Julia Bell | |
---|---|
Born | January 28, 1879 |
Died | April 26, 1979 | (aged 100)
Nationality | British |
Fields | Genetics |
Institutions | University College London |
Alma mater | London School of Medicine for Women |
Influences | Karl Pearson |
Julia Bell (January 28, 1879 – April 26, 1979) was a pioneering English human geneticist.[1] She attended Girton College in Cambridge and took the Mathematical Tripos exam in 1901.[2] But because women could not officially receive degrees from Oxford or Cambridge, she was awarded a master's degree at Trinity College, Dublin for her work investigating solar parallax at Cambridge Observatory.[3] In 1908, she moved to University College London and obtained a position there as an assistant in statistics.
Her mentor was Karl Pearson (1857–1936), one of the founders of modern statistics, who prompted her to change to medicine in 1914. She studied at the London School of Medicine for Women (Royal Free Hospital). She qualified in 1922 and was elected a Fellow of the Royal College of Physicians in 1938.
Working as a member of the permanent staff of the Medical Research Council at the Galton Laboratory, University College, Julia Bell did pioneering work in documenting the familial nature of many diseases. She wrote most of the sections in a unique series known as The Treasury of Human Inheritance published between 1909 and 1956, from The Galton Lab.

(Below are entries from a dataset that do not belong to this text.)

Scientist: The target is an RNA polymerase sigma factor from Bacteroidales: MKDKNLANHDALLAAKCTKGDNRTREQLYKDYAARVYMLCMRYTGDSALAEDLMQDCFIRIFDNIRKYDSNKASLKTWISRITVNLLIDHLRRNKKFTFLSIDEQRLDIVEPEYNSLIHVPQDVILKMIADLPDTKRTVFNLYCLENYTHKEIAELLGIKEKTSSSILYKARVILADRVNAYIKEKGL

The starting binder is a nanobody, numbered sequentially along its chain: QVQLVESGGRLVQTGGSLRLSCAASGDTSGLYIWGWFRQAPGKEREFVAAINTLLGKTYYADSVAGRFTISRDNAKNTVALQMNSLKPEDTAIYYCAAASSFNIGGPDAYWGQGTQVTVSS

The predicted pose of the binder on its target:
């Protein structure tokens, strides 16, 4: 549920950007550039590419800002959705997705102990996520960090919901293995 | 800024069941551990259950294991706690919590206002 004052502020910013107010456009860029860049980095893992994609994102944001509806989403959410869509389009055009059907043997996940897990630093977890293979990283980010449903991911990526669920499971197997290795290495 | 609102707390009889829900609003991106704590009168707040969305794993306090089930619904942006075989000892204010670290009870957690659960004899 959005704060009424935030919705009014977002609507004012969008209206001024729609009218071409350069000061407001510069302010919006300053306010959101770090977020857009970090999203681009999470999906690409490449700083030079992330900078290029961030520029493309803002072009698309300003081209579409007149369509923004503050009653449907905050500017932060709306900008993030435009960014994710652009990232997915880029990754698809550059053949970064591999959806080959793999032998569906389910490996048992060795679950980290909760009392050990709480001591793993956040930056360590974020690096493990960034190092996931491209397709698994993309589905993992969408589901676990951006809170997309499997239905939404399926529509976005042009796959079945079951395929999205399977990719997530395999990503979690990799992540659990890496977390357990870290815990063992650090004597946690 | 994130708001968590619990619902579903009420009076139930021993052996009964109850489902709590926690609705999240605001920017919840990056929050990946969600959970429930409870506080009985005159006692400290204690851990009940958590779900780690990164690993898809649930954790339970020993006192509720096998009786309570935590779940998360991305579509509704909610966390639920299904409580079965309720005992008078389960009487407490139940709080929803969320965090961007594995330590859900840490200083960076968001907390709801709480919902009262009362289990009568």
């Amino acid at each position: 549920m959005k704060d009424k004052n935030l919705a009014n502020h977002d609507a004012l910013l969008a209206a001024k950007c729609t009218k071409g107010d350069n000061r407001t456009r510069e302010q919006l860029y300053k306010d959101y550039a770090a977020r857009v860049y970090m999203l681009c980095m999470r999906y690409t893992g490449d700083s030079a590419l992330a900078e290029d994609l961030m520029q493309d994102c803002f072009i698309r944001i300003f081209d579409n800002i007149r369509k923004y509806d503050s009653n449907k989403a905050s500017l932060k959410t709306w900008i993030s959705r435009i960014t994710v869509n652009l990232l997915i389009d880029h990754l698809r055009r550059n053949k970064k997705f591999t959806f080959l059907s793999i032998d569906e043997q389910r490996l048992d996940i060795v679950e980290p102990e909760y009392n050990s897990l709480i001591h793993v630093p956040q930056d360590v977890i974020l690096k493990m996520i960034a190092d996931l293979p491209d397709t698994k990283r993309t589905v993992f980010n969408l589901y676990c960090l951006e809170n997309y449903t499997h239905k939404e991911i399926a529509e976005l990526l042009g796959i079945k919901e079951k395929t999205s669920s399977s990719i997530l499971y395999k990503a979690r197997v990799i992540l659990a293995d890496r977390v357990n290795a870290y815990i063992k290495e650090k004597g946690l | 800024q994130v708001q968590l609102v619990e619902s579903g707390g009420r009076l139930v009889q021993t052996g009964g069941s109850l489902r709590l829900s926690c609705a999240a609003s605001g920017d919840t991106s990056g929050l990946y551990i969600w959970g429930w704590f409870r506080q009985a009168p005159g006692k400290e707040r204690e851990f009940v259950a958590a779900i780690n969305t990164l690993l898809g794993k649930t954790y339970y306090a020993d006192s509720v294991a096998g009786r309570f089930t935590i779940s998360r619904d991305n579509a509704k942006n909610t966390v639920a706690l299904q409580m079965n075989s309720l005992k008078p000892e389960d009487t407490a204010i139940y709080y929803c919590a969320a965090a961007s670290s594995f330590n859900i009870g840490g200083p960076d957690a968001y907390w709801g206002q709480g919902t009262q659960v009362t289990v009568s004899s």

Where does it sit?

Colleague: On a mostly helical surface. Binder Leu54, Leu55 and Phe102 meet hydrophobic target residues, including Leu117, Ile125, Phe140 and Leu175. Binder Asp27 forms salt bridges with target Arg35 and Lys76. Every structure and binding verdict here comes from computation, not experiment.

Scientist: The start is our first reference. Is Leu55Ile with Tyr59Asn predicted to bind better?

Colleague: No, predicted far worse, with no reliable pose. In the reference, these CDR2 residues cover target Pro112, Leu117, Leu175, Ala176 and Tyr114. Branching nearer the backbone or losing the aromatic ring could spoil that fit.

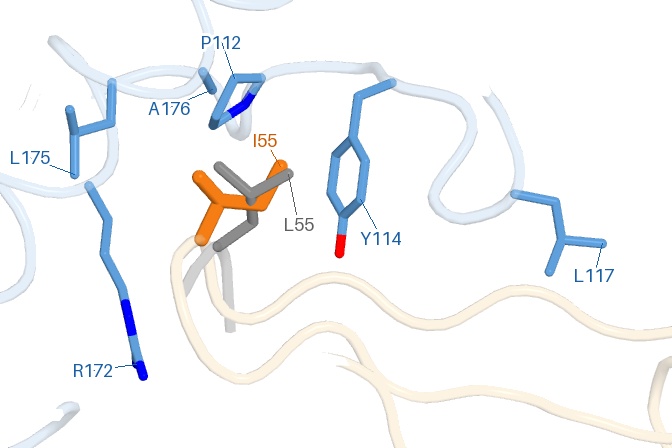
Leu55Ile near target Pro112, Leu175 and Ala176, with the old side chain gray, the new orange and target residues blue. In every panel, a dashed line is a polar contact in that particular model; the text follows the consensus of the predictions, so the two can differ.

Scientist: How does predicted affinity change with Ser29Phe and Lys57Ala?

Bell's "combination of mathematical training, genetic knowledge and clinical expertise yielded numerous important insights into human inheritance first appearing in the Treasury," Harper noted.[4] Julia Bell's Treasury of Human Inheritance "remains a valuable scientific as well as an historical record of the genetics of a range of important inherited disorders."
In 1937 Julia Bell published a landmark article with J. B. S. Haldane which reported a linkage between the genes for colourblindness and haemophilia on the X chromosome.[5] This discovery was a key step toward the mapping of the human genome.
Julia Bell kept working actively for many years. At age 82 she wrote an original article on rubella and pregnancy; she retired at age 86; she kept in touch with genetics until her death at the age of 100.
Besides the Martin–Bell syndrome,[6] now known as the fragile X syndrome, Julia Bell's name is associated with five forms of brachydactyly.